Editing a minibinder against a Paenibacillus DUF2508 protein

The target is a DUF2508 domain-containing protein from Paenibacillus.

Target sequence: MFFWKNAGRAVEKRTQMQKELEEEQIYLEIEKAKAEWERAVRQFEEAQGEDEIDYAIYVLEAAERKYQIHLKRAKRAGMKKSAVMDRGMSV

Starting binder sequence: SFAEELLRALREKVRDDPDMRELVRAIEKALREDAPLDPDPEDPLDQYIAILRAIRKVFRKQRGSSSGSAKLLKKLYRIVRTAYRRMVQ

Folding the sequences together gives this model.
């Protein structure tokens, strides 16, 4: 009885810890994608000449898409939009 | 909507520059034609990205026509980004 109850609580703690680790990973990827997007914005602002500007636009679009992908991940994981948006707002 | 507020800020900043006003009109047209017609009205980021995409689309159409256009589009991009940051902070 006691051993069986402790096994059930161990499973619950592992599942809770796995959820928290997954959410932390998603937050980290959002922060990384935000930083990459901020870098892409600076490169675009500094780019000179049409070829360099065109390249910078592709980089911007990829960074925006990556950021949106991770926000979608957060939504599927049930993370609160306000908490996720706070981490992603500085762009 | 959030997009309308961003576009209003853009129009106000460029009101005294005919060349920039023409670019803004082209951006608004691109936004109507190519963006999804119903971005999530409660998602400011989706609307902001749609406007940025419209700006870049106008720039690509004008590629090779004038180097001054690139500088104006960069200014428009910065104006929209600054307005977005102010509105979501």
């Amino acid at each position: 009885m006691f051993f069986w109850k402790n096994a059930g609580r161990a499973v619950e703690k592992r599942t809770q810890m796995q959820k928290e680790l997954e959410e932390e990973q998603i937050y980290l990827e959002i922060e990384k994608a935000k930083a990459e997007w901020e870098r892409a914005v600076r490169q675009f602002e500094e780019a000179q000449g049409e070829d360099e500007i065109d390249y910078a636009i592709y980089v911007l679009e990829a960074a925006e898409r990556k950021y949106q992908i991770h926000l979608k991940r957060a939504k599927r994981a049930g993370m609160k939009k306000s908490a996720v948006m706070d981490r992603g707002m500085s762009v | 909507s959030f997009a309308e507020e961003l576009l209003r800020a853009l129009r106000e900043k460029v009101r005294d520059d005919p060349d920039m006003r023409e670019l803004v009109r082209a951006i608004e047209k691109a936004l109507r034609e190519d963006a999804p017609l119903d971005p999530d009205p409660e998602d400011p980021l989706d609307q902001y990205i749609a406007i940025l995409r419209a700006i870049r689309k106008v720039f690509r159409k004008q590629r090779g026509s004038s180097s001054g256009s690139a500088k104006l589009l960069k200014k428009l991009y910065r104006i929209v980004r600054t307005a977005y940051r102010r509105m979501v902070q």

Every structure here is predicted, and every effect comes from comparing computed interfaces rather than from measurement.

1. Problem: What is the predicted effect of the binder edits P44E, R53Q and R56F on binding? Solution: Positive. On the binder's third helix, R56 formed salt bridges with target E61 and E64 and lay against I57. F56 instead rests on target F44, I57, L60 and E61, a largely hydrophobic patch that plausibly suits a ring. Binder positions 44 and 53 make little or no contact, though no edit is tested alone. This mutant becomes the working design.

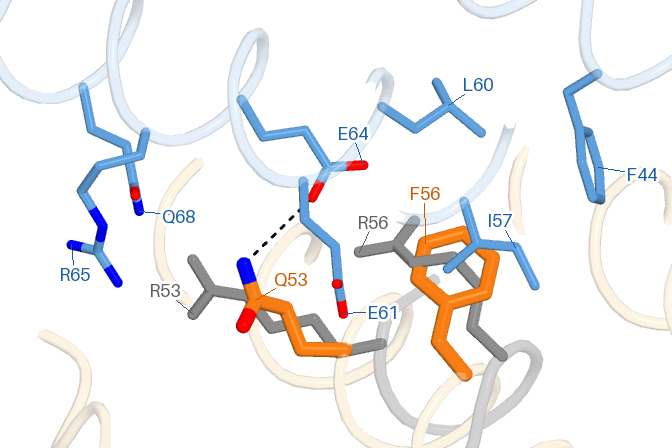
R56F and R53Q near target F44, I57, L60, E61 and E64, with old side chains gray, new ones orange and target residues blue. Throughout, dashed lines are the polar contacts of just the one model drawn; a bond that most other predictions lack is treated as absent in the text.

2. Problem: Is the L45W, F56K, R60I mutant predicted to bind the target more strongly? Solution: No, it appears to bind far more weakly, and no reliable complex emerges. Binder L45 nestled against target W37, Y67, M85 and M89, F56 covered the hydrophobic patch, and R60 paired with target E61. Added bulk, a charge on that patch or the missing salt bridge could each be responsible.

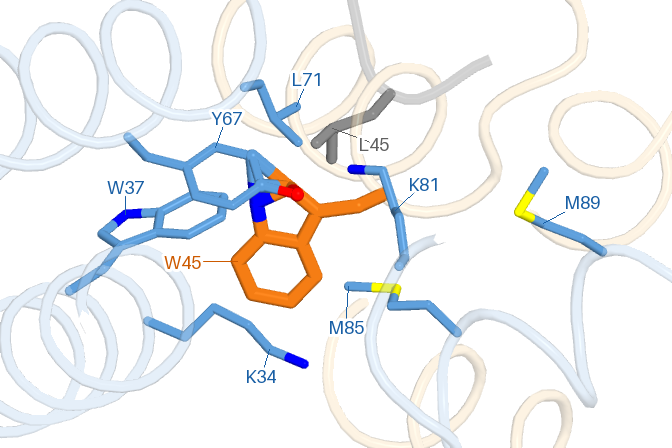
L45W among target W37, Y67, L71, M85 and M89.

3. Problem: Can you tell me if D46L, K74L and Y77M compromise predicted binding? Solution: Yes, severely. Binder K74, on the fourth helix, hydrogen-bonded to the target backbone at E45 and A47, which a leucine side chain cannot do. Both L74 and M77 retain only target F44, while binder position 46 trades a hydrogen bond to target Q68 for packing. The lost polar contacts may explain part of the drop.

## AIM OF THE EXERCISE:
Transcribe, please, every line from the first line of the listing above through the line with "structure tokens, strides". Keep both ends and nothing else.

## EXERCISE RESPONSE:
Editing a minibinder against a Paenibacillus DUF2508 protein

The target is a DUF2508 domain-containing protein from Paenibacillus.

Target sequence: MFFWKNAGRAVEKRTQMQKELEEEQIYLEIEKAKAEWERAVRQFEEAQGEDEIDYAIYVLEAAERKYQIHLKRAKRAGMKKSAVMDRGMSV

Starting binder sequence: SFAEELLRALREKVRDDPDMRELVRAIEKALREDAPLDPDPEDPLDQYIAILRAIRKVFRKQRGSSSGSAKLLKKLYRIVRTAYRRMVQ

Folding the sequences together gives this model.
């Protein structure tokens, strides 16, 4: 009885810890994608000449898409939009 | 909507520059034609990205026509980004 109850609580703690680790990973990827997007914005602002500007636009679009992908991940994981948006707002 | 507020800020900043006003009109047209017609009205980021995409689309159409256009589009991009940051902070 006691051993069986402790096994059930161990499973619950592992599942809770796995959820928290997954959410932390998603937050980290959002922060990384935000930083990459901020870098892409600076490169675009500094780019000179049409070829360099065109390249910078592709980089911007990829960074925006990556950021949106991770926000979608957060939504599927049930993370609160306000908490996720706070981490992603500085762009 | 959030997009309308961003576009209003853009129009106000460029009101005294005919060349920039023409670019803004082209951006608004691109936004109507190519963006999804119903971005999530409660998602400011989706609307902001749609406007940025419209700006870049106008720039690509004008590629090779004038180097001054690139500088104006960069200014428009910065104006929209600054307005977005102010509105979501």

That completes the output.